Before that, he was a full-time WR1 at Louisville with a 30% target share, 83 receiving yards per game and 6 TDs. The talent and the senior-year breakout are real. The timeline is the problem, and that's the piece fantasy managers have to price in before anything else.
Chris Bell Fantasy Football Outlook With The Miami Dolphins
At 6-foot-2, 222 pounds, Bell is a boundary receiver who lived on the outside in college—91% of his snaps came wide, per our Rookie Super Model.
Bell averaged 83 yards per game and scored 6 TDs before the ACL injury, on a career-high 30% target share. McFarland has his senior-year RYPTPA at 2.47—the kind of number that suggests a real late-college breakout.
Bell’s stock would be higher if he weren’t going to miss a chunk of time recovering. He could have some sneaky long-term keeper and dynasty value. Bell could be a late-round dart throw in best ball and redrafts, if your roster construction or depth can afford a zero out of him for part of the early season.
You have to factor in him ramping back up to game speed, adapting to the NFL level and having an actual opportunity late in the 2026 season. He’s a stash for 2027 and beyond.
Should You Plan to Draft Chris Bell this year?
He’s likely a pass in redraft leagues, unless you're in a deep league with IR spots. An ACL tear in late November 2025 means a realistic return timeline that likely bleeds into the middle of the 2026 season.
Dynasty and deep keeper leagues are different conversations. Rookie draft capital discounts will apply because of the injury, which is exactly when value opens up for managers who can wait for production.
The Dolphins aren’t going anywhere this season, as has been talked about all offseason. Buy into Bell now in long-term formats for a chance to have a future WR2 with ambitious WR1 upside. Jaylen Waddle and Tyreek Hill are out of Miami, and the receiver room is for the taking moving forward.

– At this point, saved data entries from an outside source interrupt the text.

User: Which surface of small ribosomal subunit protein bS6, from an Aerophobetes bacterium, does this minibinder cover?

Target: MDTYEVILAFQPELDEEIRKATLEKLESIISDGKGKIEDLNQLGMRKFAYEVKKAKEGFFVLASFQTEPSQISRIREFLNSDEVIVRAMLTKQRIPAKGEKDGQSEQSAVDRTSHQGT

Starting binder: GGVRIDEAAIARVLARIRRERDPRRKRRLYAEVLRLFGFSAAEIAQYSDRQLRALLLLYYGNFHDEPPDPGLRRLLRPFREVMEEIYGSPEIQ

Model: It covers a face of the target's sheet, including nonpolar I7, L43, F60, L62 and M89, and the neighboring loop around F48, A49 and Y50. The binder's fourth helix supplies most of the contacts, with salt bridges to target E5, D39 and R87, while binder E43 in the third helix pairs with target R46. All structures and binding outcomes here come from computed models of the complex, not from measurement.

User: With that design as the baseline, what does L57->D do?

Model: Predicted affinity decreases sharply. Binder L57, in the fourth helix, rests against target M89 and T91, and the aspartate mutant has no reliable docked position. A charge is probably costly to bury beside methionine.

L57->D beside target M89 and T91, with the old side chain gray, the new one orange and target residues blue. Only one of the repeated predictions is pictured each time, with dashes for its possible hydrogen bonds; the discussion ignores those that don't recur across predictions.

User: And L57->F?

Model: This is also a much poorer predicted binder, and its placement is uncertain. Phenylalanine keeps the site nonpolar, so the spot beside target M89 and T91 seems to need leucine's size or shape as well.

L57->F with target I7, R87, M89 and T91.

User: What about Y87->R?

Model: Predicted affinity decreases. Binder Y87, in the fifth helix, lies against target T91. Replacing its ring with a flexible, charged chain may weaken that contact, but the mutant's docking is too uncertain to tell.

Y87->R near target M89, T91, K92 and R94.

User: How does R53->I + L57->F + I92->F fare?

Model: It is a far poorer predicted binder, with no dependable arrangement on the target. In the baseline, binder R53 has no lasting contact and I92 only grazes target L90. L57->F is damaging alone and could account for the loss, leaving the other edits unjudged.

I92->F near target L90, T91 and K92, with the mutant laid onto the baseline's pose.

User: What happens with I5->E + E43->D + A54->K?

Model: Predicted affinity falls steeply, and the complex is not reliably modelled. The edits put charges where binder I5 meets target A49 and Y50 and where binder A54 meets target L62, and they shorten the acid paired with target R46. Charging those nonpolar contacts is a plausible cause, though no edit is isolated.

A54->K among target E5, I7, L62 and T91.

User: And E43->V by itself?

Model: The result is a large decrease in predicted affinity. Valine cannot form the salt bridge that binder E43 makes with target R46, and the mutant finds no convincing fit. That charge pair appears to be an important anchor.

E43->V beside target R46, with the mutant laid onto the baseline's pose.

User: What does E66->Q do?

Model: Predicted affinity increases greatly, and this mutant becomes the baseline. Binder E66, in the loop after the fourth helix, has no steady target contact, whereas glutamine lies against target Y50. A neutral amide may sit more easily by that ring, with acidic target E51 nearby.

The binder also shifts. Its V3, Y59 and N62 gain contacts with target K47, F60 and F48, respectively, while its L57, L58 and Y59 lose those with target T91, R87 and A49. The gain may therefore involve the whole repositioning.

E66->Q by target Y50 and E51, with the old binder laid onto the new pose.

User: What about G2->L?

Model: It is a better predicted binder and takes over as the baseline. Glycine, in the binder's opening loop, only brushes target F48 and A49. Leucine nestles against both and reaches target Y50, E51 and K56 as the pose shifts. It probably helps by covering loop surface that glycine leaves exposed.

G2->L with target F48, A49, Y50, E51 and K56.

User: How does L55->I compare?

Caleb Douglas was taken earlier in the third round at 75th overall
Dwain McFarland had Bell as the WR9 in his Rookie Super Model at a 74 rating, with a Round 3 projection. There is some serious longer-term appeal if you can afford to wait or your roster is in a total rebuild.
2026 Scouting Report For Chris Bell
Bell is a possession receiver with YAC juice. McFarland notes a career aDOT of 10.7 and a target distribution that skewed heavily short—57% of his career targets came at 0-9 yards, 21 percentage points above the average WR prospect. He earned 5.8 yards after catch per reception, 0.8 above expected given his target depth.
The contested-catch work is a real plus. Bell pulled in 56% of his contested targets against a 46% average, and that held up even as his contested-target rate ran higher than you'd expect given his short target depth. His drop rate improved every year—9%, 7%, 3%—finishing at 5.8% for his career.
Lance Zierlein, cited in Dwain's profile, described Bell as a plus crosser who struggles against press and "lacks salesmanship and disguise" as a route runner. That's the player. Buy low for the future while you can.